"""

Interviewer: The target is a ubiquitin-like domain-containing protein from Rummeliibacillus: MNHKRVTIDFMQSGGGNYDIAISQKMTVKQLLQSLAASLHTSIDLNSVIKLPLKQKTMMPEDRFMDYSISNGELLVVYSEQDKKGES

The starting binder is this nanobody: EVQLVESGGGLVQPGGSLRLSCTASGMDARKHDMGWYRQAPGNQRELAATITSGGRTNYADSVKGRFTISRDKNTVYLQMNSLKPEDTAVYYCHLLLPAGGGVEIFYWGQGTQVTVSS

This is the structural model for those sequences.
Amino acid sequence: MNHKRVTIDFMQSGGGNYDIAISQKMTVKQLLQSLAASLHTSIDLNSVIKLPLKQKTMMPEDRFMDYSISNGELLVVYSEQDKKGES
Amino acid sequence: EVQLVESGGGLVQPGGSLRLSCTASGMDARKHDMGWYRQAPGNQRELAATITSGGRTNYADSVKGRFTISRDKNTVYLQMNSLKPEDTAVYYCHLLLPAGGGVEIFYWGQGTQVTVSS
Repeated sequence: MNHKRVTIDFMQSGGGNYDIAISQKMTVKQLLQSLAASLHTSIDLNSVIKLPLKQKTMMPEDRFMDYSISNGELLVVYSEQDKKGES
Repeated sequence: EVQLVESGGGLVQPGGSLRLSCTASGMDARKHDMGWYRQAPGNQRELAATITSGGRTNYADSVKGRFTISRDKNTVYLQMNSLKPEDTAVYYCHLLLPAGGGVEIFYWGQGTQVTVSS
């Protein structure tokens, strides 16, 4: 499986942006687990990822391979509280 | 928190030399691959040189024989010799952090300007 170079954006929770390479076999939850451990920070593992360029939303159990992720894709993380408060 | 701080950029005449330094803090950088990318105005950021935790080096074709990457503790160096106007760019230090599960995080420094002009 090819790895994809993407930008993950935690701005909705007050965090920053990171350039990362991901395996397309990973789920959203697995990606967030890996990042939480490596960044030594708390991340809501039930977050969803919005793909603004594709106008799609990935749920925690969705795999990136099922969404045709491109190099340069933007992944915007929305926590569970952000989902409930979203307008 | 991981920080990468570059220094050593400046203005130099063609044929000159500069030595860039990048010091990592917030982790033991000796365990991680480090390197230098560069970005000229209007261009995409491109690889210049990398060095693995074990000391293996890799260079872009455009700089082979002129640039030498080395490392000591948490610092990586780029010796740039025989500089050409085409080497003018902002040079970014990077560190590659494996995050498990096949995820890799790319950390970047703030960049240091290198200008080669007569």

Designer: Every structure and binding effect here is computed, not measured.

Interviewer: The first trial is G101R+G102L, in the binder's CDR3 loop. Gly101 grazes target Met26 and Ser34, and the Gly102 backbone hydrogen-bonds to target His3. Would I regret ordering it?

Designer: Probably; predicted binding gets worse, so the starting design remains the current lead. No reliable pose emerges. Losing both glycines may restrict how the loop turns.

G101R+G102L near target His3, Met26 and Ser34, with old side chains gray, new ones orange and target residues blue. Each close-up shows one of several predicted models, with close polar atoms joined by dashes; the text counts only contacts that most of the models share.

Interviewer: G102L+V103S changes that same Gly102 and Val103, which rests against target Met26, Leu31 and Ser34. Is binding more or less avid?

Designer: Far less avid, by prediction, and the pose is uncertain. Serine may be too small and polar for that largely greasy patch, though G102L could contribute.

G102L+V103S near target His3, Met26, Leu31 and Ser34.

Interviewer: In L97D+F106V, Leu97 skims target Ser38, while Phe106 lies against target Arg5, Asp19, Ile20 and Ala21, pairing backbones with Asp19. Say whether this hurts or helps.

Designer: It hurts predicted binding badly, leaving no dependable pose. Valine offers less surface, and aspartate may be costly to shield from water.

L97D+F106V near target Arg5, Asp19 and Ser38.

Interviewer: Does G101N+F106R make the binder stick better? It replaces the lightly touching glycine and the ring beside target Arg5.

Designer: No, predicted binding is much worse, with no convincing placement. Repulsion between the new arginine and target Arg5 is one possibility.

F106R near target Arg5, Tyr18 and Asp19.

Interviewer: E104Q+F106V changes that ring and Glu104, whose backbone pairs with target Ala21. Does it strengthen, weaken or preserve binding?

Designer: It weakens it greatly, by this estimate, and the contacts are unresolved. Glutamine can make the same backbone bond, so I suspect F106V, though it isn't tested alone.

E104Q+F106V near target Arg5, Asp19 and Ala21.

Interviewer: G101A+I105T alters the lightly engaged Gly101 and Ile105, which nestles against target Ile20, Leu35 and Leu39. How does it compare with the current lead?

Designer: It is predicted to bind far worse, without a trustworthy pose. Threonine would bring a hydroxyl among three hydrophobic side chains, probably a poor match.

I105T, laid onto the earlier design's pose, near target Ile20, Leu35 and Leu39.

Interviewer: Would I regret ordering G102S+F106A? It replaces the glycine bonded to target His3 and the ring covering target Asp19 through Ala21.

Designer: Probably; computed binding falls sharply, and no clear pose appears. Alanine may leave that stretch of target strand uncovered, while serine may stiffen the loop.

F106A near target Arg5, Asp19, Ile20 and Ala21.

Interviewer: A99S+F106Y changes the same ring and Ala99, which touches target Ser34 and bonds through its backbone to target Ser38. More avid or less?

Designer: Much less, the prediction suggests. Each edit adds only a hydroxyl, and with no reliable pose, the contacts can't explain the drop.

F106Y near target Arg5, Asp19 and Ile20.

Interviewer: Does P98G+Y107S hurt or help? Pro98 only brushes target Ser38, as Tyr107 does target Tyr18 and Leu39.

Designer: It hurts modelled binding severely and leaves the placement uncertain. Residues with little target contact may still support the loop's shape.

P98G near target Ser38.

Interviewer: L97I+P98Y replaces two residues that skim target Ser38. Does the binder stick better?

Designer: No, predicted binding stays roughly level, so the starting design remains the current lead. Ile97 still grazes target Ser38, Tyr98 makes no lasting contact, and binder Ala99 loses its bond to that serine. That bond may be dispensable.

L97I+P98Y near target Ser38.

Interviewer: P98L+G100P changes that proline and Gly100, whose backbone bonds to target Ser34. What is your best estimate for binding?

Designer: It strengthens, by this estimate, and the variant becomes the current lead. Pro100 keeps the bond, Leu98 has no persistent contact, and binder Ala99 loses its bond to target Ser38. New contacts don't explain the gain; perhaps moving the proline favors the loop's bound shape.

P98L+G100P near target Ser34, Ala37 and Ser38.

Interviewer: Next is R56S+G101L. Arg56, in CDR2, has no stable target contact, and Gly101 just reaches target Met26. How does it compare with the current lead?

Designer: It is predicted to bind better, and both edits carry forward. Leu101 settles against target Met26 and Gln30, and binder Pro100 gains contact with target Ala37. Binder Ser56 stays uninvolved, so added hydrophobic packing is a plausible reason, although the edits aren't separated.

"""

• **Directions for this task**
The response is the exact set of lines from the one holding "P98L+G100P near target" through the last line of the material.

• **Answer space**
P98L+G100P near target Ser34, Ala37 and Ser38.

Interviewer: Next is R56S+G101L. Arg56, in CDR2, has no stable target contact, and Gly101 just reaches target Met26. How does it compare with the current lead?

Designer: It is predicted to bind better, and both edits carry forward. Leu101 settles against target Met26 and Gln30, and binder Pro100 gains contact with target Ala37. Binder Ser56 stays uninvolved, so added hydrophobic packing is a plausible reason, although the edits aren't separated.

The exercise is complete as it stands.